Air Link Framerate Insurance is a new feature for the Meta Quest 2 headset which resolves issues that some users may experience when the headset’s Air Link does not work well with their home wireless network.

Air Link is a feature of Quest and Quest 2 released last year that allows your headset to connect to your Wi-Fi network, allowing you to play PC VR games wirelessly.

like the oculus developer blog notes (thanks load VR), the problem with the headset connected to your PC via Wi-Fi instead of a dedicated transmitter is that performance is often dependent on Wi-Fi signal strength. So if there is any interference, you will experience judder or frame drops which are not ideal when playing VR video games. In fact, this kind of crash can have disastrous consequences for users who are already prone to getting sick in VR.

Air Link Frame Insurance (AFI) is an experimental feature in Quest 2 to mitigate network interference by generating a synthetic frame whenever a frame is dropped due to network issues. It does this by looking at the movement between previous frames and essentially gives a rough estimate of what it should be like for your gameplay to remain as smooth as possible.
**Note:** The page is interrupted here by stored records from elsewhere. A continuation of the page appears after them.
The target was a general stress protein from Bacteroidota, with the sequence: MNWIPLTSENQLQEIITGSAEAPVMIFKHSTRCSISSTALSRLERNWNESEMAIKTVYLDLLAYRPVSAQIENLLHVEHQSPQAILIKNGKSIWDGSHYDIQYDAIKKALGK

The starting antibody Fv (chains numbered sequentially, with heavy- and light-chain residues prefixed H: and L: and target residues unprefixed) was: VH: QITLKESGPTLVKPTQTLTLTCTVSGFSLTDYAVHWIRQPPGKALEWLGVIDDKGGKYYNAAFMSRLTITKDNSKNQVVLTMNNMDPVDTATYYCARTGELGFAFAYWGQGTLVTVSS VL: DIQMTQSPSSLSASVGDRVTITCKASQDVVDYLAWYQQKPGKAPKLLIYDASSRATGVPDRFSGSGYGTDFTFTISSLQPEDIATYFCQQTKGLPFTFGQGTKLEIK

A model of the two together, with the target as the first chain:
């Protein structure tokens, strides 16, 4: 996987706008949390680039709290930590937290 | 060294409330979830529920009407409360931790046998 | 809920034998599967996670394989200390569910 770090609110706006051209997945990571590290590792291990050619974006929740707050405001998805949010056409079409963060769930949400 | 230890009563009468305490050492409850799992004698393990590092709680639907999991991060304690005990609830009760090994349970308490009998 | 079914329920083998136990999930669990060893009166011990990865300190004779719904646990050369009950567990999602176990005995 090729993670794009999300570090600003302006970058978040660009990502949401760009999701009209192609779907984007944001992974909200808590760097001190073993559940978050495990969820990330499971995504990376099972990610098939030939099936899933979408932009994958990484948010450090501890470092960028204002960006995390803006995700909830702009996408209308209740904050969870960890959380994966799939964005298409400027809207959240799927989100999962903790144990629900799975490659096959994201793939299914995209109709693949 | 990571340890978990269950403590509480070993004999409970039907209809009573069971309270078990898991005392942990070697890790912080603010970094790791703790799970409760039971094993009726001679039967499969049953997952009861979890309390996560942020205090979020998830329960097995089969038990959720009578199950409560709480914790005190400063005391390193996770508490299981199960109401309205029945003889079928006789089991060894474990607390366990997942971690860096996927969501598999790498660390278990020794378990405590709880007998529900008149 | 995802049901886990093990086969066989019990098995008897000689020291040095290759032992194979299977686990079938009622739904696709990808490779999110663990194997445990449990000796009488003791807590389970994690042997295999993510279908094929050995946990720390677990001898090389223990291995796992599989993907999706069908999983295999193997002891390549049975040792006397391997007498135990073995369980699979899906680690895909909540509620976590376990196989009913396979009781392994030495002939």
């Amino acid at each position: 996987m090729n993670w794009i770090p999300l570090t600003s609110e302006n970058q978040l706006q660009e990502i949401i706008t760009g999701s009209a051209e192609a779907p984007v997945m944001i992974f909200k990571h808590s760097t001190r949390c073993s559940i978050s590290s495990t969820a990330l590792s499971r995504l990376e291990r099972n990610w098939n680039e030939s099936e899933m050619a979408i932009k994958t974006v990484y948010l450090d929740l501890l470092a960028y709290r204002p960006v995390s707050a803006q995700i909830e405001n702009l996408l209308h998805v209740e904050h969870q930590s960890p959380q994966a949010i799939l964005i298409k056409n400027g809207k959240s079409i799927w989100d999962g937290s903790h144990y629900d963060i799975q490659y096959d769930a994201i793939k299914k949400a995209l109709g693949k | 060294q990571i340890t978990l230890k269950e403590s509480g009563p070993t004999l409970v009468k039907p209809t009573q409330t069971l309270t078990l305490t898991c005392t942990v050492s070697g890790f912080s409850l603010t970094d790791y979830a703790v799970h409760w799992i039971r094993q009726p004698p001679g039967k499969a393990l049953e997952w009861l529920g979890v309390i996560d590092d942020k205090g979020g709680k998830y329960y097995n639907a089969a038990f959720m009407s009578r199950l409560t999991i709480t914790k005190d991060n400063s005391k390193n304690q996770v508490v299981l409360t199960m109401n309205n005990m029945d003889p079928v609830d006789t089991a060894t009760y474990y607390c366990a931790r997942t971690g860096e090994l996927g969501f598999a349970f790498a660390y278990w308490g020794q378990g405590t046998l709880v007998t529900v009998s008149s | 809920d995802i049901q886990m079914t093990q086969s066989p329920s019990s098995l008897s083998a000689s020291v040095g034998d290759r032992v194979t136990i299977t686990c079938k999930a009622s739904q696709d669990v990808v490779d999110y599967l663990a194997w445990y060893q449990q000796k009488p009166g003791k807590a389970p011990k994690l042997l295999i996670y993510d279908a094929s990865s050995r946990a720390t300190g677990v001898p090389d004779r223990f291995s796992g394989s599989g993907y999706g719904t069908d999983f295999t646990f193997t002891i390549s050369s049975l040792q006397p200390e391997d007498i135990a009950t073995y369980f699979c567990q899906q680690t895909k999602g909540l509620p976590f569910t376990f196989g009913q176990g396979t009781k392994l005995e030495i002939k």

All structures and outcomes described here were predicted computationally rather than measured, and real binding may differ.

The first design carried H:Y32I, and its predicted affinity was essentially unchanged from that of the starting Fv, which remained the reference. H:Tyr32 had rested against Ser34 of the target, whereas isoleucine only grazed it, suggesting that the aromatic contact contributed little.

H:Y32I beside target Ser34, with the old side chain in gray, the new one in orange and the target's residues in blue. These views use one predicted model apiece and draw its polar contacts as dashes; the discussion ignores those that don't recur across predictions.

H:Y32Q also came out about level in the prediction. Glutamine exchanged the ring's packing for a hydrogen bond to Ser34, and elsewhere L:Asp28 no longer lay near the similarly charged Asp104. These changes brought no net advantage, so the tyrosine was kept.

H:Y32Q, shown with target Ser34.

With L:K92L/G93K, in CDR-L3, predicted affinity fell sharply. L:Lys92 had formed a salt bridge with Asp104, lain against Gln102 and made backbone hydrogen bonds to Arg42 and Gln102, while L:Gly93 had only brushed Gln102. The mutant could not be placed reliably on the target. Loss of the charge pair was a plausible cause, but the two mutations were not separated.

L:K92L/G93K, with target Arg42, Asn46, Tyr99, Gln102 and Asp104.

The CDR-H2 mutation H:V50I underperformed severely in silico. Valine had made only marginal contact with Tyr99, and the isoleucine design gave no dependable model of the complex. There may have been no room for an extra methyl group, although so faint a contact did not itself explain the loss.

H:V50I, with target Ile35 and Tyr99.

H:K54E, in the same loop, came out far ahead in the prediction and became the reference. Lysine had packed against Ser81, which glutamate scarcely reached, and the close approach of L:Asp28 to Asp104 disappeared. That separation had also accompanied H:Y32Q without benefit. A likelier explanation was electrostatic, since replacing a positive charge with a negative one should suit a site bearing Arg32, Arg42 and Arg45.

AFI is disabled by default, so you’ll have to launch the Oculus Debug Tool (ODT) and set the “Mobile ASW” dropdown to “Enabled – Framerate Insurance.

PC ASW (Asynchronous Spacewarp) is a similar feature that synthetically generates all other frames to reduce the workload on your PC.
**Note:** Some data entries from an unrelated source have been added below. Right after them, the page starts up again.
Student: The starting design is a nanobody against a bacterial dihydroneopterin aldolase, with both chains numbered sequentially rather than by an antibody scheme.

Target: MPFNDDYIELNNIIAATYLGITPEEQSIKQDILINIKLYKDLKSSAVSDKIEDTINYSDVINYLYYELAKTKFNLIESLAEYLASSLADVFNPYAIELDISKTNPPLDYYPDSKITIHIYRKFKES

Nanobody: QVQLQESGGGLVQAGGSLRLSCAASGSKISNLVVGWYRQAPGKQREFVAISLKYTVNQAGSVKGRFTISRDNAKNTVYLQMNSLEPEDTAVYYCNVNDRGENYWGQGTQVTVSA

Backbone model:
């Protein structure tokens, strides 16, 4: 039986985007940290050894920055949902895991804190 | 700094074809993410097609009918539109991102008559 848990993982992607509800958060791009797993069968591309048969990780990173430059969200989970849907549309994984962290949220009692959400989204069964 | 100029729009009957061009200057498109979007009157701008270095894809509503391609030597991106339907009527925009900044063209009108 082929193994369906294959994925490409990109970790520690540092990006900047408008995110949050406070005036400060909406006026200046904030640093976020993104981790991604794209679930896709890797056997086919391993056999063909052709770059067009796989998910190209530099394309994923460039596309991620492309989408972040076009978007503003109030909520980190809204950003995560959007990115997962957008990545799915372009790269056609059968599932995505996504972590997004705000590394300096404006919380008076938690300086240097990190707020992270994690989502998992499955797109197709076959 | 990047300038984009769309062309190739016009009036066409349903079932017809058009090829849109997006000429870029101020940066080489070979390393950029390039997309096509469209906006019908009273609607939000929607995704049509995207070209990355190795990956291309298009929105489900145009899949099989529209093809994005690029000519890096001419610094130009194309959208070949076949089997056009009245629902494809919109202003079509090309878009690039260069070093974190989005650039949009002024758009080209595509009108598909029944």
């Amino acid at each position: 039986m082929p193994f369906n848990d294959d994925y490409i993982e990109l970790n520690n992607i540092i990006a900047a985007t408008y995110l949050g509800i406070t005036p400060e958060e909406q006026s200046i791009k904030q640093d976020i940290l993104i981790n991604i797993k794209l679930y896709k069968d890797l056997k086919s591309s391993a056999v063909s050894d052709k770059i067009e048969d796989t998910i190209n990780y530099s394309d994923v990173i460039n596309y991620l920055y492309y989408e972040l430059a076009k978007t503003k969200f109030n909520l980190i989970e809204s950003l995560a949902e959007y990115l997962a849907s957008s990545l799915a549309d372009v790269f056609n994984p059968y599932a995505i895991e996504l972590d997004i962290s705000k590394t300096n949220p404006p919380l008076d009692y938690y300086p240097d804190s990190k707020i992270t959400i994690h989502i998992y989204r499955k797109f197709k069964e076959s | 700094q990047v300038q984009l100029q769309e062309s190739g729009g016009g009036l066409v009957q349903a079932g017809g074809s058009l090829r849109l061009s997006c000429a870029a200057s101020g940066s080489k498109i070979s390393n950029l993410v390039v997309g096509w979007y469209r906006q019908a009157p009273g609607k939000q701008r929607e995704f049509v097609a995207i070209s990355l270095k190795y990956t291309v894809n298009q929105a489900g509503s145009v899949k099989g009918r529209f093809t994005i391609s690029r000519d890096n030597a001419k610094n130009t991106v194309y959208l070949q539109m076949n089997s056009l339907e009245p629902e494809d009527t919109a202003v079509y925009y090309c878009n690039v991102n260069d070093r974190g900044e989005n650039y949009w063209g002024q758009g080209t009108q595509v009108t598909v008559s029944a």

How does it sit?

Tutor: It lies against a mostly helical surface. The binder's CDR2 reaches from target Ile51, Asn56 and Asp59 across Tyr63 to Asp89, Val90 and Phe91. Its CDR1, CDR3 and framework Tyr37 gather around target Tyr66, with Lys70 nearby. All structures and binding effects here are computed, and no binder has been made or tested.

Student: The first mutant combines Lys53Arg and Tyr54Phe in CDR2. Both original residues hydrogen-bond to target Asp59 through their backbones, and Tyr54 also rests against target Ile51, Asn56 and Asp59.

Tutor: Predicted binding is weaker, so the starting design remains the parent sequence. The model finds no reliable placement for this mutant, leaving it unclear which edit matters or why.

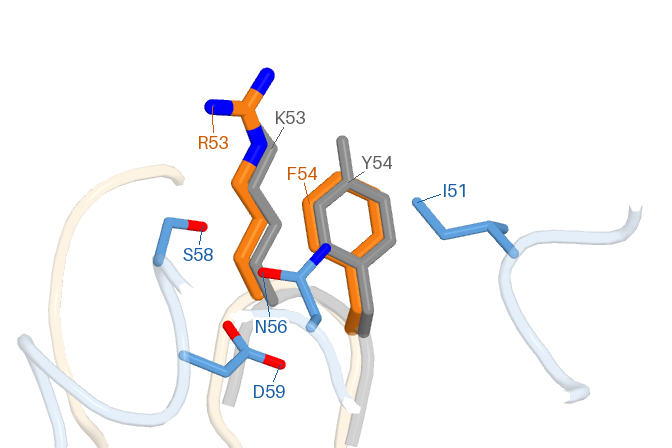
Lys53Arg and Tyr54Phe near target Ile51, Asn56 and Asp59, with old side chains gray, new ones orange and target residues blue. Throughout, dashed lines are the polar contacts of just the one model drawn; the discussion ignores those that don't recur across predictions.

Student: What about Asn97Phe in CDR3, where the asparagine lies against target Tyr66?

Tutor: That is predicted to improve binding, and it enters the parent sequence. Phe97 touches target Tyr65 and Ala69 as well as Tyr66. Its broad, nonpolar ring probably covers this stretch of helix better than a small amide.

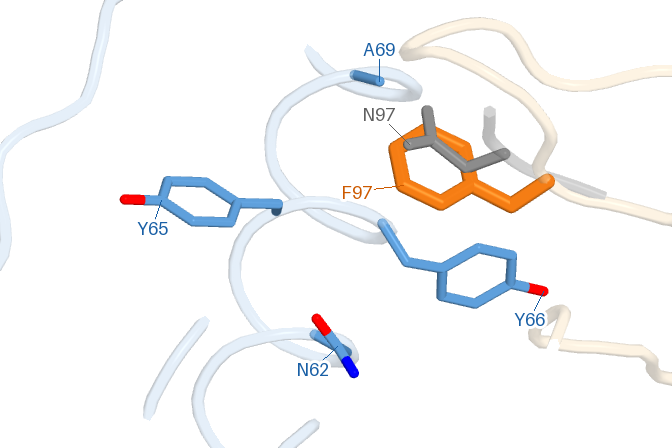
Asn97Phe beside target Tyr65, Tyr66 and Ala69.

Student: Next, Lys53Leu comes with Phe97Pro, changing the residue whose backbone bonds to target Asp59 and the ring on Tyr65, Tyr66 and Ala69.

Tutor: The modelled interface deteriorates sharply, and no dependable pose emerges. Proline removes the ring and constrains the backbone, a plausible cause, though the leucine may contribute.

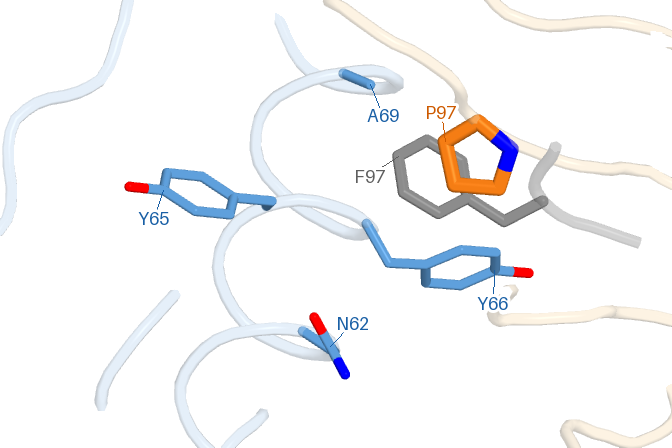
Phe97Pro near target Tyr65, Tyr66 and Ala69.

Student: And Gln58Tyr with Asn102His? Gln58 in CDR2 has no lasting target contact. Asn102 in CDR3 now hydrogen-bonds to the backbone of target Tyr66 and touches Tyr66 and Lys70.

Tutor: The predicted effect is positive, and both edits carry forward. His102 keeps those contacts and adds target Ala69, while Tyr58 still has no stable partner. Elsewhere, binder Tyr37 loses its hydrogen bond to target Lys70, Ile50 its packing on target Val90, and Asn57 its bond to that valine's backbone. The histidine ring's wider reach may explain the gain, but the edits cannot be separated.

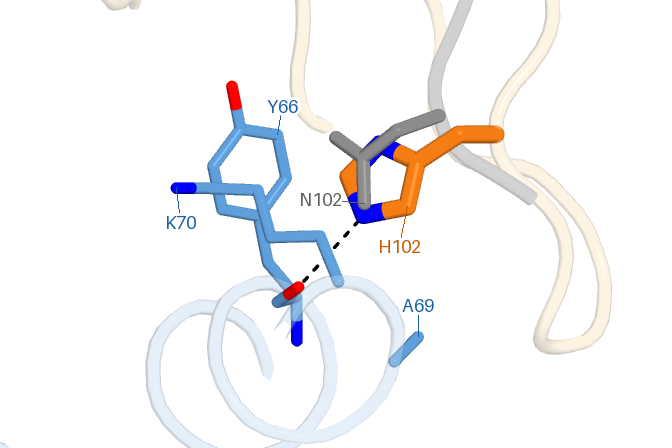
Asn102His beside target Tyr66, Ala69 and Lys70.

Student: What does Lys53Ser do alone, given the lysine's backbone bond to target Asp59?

Meta recommends leaving PC ASW on when you enable AFI to ensure maximum latency mitigation. If you are concerned about resource consumption, disable PC ASW whenever AFI is enabled. Meta also notes that the AFI doesn’t yet support 120Hz, so make sure you have your headset set to 90Hz or you’ll be hit by “significant artifacts of judder and latency”.

While AFI is not a panacea for bad Wi-Fi, it does serve for occasional signal problems. If the signal is consistently bad, the AFI will not have enough real frames to analyze and generate the false ones correctly. So, if your router is a little older and on its last legs, consider choosing a new game router for the cleanest Wi-Fi signal.